Studies Promoting Light-to-Moderate Drinking May Be Flawed
I’m tempted to just link to this Popular Science story and let author Sara Chodosh take it from here. Instead, I’ll summarize her excellent points. Chodosh wrote her piece in the wake of the eye-catching Lancet study from last summer. The study found that alcohol accounted for 10 percent of global deaths among people aged 15-49. The international group of researchers concluded that “the safest level of drinking is none.”
The Lancet researchers recognized that their verdict “conflict[ed] with most health guidelines, which espouse health benefits associated with consuming up to two drinks per day.” There are all sorts of peer-reviewed scientific studies that promote light-to-moderate drinking; here’s one from the Journal of the American College of Cardiology, and here’s a study promoting the health benefits of beer in the American Journal of the Medical Sciences.
But studies can be wrong; even scientists have their blind spots. Chodosh points out “two systematic errors” that have marred alcohol studies for years.
The first: Studies that looked at alcohol’s effect on mortality have long controlled for obvious influencing factors like socioeconomic status whether a person smokes. But they don’t control for why a person stops drinking. Chodosh explains:
An analysis from 2007 by an international group of alcohol epidemiologists and addiction researchers, published in Annals of Epidemiology, notes that “as people progress into late middle and old age, their consumption of alcohol declines in tandem with ill health, frailty, dementia, and/or use of medications.” That decline means that, as people become less well—even if they’re not elderly—they will also tend to stop drinking. So when they enroll in a study on drinking and get lumped into the group of non-drinkers, they’ll artificially inflate the mortality risk—even though their deaths have nothing to do with alcohol abstention. It’s not that teetotaling made them more likely to die during the course of the study; it’s that being closer to death made them more likely to quit alcohol.

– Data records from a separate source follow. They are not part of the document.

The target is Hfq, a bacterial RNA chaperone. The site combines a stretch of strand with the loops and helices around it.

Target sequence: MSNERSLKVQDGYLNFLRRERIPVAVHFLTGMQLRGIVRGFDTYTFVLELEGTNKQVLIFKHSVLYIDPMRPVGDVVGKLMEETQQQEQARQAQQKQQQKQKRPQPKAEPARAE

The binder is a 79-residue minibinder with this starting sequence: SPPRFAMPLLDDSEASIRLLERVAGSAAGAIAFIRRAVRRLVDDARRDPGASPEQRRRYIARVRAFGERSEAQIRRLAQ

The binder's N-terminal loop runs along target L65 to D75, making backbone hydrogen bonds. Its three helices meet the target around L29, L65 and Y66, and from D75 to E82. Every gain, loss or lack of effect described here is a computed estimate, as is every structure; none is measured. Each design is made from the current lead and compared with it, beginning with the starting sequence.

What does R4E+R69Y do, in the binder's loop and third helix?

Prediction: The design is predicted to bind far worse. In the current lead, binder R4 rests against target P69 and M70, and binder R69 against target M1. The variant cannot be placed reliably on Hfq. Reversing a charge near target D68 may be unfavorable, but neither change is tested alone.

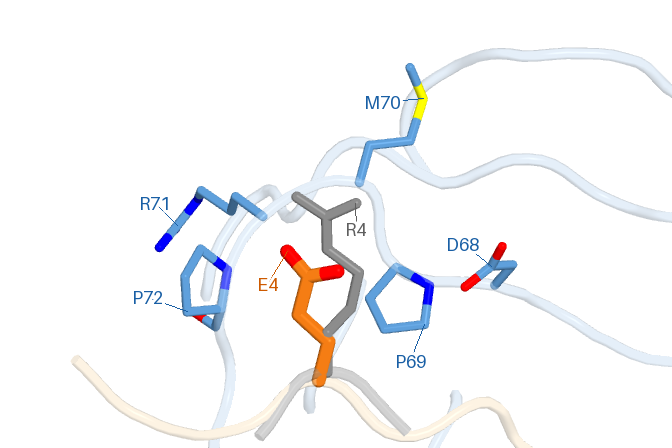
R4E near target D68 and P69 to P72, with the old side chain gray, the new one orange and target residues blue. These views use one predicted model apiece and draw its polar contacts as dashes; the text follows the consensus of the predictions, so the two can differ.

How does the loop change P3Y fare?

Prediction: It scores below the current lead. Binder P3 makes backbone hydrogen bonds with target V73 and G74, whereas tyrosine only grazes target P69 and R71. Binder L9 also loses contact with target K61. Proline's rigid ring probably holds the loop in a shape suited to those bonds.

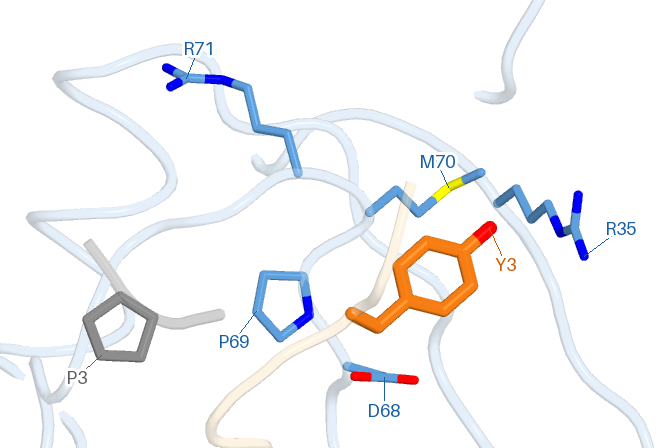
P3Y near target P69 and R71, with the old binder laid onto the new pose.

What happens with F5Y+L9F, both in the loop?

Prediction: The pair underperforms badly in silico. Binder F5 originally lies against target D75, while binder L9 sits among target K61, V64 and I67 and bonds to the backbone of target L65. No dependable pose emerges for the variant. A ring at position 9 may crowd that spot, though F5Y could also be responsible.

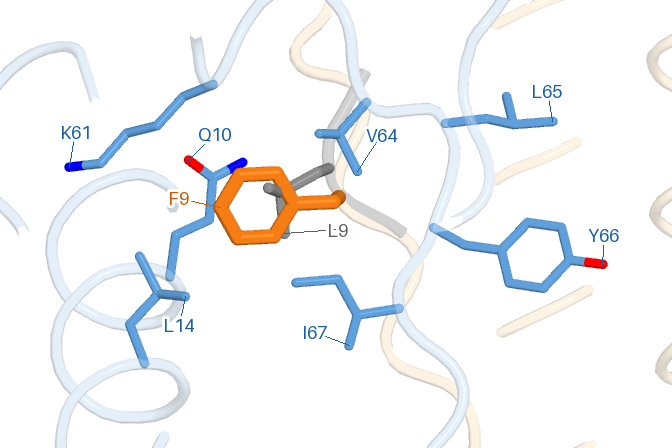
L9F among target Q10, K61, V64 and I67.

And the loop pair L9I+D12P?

That same 2007 analysis found this error in almost every study on whether drinking protects against cardiovascular disease. When researchers only looked at studies that hadn’t committed this error, they couldn’t find any evidence that light drinking was good for the heart.
The second systematic error? Not accounting for why moderate drinkers are particularly healthy. Chodosh spoke with Tim Naimi, a physician and epidemiologist at Boston University School of Medicine and Public Health, to explain.
“People who in their teens or twenties begin to drink, don’t die or become alcoholics, and are able to maintain drinking at low levels—that’s a select group of drinkers,” says Naimi. And that means when epidemiologists go looking at people who are still moderate drinkers in middle age, they’re missing some key people. “If you look at people in midlife who are stable, moderate drinkers, that means they didn’t die from their drinking and they didn’t quit drinking….More than one-third of all deaths from alcohol occur before age 50,” explains Naimi. “That’s typically when people enroll in these cohort studies, but that’s when people who die from alcohol have been picked off.”
In other words, those who make it to middle age without ever developing an alcohol use disorder or dying from some other cause probably don’t owe their lower mortality risk to their drinking. They’re probably the kinds of people who do a lot of other healthy things—like eat well, exercise, and live a life of moderation. It’s likely not their drinking that’s helping them, it’s the other healthy choices they’ve made.